Segment Open

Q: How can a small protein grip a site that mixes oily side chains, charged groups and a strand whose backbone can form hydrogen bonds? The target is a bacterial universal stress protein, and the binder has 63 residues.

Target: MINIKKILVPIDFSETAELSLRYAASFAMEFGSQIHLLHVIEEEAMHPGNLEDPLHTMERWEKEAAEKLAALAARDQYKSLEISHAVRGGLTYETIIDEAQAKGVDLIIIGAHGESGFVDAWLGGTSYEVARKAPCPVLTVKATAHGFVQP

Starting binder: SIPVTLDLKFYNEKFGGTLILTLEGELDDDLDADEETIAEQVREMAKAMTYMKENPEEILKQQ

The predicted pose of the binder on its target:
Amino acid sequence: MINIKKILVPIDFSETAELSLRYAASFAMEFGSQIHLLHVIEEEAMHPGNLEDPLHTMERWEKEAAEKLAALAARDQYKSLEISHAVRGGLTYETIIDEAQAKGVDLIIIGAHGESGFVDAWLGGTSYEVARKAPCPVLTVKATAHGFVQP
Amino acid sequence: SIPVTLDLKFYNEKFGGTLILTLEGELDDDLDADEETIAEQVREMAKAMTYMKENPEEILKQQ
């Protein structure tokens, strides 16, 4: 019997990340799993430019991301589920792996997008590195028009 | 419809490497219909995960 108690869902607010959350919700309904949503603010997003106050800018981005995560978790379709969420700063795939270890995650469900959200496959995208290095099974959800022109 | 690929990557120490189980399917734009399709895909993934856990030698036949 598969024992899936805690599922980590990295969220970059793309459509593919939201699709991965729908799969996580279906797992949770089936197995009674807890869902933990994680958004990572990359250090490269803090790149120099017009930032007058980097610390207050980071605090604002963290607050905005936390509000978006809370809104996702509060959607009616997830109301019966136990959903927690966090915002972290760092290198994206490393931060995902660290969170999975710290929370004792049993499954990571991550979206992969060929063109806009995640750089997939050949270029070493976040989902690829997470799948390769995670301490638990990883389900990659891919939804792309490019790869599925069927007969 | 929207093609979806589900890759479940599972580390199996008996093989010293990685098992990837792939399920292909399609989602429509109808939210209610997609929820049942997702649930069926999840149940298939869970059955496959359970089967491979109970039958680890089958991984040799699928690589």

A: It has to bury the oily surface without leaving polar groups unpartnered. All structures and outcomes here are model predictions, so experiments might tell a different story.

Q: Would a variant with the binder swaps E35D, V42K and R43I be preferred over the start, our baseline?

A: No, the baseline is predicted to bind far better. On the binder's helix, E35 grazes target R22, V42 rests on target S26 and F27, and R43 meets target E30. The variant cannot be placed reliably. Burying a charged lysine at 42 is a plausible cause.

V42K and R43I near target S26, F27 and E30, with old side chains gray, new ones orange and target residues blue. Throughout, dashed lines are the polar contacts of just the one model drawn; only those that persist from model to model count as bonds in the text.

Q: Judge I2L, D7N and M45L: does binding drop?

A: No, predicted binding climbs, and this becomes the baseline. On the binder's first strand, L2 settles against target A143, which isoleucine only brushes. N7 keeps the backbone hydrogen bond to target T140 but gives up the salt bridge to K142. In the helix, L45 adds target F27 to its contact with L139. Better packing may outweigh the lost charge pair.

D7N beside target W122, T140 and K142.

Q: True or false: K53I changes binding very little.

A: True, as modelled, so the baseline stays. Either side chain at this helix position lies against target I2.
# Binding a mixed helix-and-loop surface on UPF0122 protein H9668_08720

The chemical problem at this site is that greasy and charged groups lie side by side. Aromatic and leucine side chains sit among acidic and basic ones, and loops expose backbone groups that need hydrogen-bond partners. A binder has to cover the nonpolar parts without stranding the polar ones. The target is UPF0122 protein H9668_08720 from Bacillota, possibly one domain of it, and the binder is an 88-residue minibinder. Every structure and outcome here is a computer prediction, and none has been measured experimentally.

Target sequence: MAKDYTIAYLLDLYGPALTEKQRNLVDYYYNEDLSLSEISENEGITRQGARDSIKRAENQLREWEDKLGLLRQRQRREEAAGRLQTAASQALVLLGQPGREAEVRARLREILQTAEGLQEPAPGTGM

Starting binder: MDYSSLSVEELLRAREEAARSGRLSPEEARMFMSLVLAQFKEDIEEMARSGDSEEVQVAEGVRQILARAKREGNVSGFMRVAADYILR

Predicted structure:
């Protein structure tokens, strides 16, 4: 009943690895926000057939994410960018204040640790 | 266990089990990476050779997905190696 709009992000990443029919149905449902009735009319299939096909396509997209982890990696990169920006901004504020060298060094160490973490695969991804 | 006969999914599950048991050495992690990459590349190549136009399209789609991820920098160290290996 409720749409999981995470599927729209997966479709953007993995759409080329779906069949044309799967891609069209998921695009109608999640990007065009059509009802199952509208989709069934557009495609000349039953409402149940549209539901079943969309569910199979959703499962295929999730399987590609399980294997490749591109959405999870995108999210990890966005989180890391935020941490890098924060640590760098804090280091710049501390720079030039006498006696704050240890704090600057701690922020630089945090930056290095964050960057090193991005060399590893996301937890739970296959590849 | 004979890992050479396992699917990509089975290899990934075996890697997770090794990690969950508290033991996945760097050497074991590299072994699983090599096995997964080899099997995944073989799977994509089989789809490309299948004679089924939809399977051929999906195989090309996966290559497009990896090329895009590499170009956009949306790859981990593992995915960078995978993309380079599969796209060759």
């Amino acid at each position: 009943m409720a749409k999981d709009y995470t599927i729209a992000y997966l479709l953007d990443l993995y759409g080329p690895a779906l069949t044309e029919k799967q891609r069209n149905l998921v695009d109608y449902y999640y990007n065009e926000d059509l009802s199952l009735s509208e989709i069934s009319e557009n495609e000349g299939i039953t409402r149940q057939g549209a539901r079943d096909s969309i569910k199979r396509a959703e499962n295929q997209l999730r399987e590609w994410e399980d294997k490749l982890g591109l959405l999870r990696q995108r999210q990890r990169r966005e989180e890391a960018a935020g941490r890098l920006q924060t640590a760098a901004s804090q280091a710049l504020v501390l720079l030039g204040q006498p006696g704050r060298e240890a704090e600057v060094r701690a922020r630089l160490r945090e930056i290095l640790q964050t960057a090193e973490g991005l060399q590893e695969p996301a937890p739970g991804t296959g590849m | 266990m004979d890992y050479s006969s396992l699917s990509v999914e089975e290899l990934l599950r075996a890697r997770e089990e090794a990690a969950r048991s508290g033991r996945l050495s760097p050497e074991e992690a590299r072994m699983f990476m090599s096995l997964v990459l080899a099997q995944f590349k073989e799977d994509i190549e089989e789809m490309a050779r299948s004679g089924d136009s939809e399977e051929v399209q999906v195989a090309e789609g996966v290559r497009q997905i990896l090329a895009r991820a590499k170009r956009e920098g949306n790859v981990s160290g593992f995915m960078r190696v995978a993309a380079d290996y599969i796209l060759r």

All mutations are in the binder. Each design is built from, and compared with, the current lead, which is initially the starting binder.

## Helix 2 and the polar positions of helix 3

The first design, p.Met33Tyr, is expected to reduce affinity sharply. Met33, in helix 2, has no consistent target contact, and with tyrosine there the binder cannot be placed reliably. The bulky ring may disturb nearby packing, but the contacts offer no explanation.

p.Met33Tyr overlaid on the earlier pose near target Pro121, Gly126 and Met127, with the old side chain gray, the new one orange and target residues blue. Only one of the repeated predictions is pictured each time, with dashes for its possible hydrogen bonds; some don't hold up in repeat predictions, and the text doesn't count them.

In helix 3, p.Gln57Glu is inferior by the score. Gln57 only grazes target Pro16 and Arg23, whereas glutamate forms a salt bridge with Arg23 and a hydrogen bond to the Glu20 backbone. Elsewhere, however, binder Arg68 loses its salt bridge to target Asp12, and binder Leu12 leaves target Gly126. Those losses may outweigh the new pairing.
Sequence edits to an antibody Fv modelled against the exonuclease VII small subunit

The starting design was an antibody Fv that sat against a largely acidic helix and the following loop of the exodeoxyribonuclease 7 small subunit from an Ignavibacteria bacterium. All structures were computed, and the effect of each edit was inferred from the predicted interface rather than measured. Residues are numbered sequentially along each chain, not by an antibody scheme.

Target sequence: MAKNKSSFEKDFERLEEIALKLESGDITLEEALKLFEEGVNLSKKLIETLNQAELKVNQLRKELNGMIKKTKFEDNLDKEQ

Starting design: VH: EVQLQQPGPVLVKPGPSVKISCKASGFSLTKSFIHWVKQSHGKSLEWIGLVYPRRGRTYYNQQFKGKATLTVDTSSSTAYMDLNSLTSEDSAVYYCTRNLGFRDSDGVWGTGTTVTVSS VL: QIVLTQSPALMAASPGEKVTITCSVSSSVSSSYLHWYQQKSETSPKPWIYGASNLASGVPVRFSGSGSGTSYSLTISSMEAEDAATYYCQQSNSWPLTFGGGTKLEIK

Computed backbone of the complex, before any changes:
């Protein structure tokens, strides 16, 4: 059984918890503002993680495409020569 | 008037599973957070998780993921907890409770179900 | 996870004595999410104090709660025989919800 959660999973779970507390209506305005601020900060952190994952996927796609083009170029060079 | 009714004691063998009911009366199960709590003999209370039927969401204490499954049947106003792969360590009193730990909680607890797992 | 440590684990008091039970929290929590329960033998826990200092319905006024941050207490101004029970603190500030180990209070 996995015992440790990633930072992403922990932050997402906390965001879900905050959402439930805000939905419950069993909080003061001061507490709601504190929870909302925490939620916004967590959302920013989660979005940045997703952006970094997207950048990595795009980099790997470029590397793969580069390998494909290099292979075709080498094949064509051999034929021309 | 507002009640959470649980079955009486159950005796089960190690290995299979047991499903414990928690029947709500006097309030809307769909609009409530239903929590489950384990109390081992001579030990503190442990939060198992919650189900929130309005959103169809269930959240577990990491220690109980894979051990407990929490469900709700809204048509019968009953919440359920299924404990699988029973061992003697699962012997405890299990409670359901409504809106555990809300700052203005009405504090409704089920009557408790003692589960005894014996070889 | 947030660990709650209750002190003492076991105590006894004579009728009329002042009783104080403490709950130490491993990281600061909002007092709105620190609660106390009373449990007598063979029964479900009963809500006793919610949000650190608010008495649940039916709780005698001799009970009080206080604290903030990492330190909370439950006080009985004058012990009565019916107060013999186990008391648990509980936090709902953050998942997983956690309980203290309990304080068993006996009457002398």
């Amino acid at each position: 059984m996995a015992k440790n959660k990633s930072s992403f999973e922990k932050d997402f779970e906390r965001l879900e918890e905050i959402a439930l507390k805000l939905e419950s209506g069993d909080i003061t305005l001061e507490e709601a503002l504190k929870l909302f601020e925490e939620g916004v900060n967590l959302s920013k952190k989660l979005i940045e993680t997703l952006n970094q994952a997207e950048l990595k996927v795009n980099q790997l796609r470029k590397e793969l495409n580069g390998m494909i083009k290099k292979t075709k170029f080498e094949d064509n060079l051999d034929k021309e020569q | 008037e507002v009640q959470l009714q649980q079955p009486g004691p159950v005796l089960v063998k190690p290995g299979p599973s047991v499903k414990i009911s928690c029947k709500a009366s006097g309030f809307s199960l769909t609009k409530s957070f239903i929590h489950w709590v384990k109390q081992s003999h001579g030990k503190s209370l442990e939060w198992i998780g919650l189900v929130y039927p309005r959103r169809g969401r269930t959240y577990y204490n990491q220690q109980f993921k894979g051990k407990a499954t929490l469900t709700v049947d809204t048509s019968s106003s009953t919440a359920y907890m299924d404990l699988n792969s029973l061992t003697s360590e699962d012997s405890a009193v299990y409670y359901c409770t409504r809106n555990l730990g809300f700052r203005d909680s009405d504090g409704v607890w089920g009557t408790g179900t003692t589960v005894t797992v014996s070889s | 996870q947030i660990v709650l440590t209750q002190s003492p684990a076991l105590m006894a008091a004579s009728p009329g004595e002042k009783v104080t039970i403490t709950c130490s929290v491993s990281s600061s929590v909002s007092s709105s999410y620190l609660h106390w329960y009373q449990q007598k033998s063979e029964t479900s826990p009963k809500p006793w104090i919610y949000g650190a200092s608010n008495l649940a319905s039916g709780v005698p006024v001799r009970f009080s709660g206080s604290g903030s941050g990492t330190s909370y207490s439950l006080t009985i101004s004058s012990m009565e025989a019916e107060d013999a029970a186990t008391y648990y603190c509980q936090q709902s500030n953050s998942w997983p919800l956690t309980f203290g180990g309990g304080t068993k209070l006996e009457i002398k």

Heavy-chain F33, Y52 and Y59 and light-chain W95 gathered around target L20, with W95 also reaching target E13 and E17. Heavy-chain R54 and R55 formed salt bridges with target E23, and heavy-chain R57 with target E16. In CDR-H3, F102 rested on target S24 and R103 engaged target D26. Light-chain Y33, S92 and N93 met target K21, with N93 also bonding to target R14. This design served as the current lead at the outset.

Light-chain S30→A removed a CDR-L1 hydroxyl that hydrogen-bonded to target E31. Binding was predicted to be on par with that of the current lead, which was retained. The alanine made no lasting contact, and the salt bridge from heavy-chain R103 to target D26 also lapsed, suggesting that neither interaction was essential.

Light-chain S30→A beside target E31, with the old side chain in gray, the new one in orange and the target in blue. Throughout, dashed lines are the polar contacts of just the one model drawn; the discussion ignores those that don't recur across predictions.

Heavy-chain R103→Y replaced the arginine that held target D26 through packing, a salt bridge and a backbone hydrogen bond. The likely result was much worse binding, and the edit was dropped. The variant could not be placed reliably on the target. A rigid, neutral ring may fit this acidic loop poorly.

Segment Closed

• [ACTIVITY]: Working from the records above, write out verbatim only the lines from the line containing "V42K and R43I near" through the line containing "Q: True or false: K53I".

• [RESULT FOR THIS EXERCISE]:
V42K and R43I near target S26, F27 and E30, with old side chains gray, new ones orange and target residues blue. Throughout, dashed lines are the polar contacts of just the one model drawn; only those that persist from model to model count as bonds in the text.

Q: Judge I2L, D7N and M45L: does binding drop?

A: No, predicted binding climbs, and this becomes the baseline. On the binder's first strand, L2 settles against target A143, which isoleucine only brushes. N7 keeps the backbone hydrogen bond to target T140 but gives up the salt bridge to K142. In the helix, L45 adds target F27 to its contact with L139. Better packing may outweigh the lost charge pair.

D7N beside target W122, T140 and K142.

Q: True or false: K53I changes binding very little.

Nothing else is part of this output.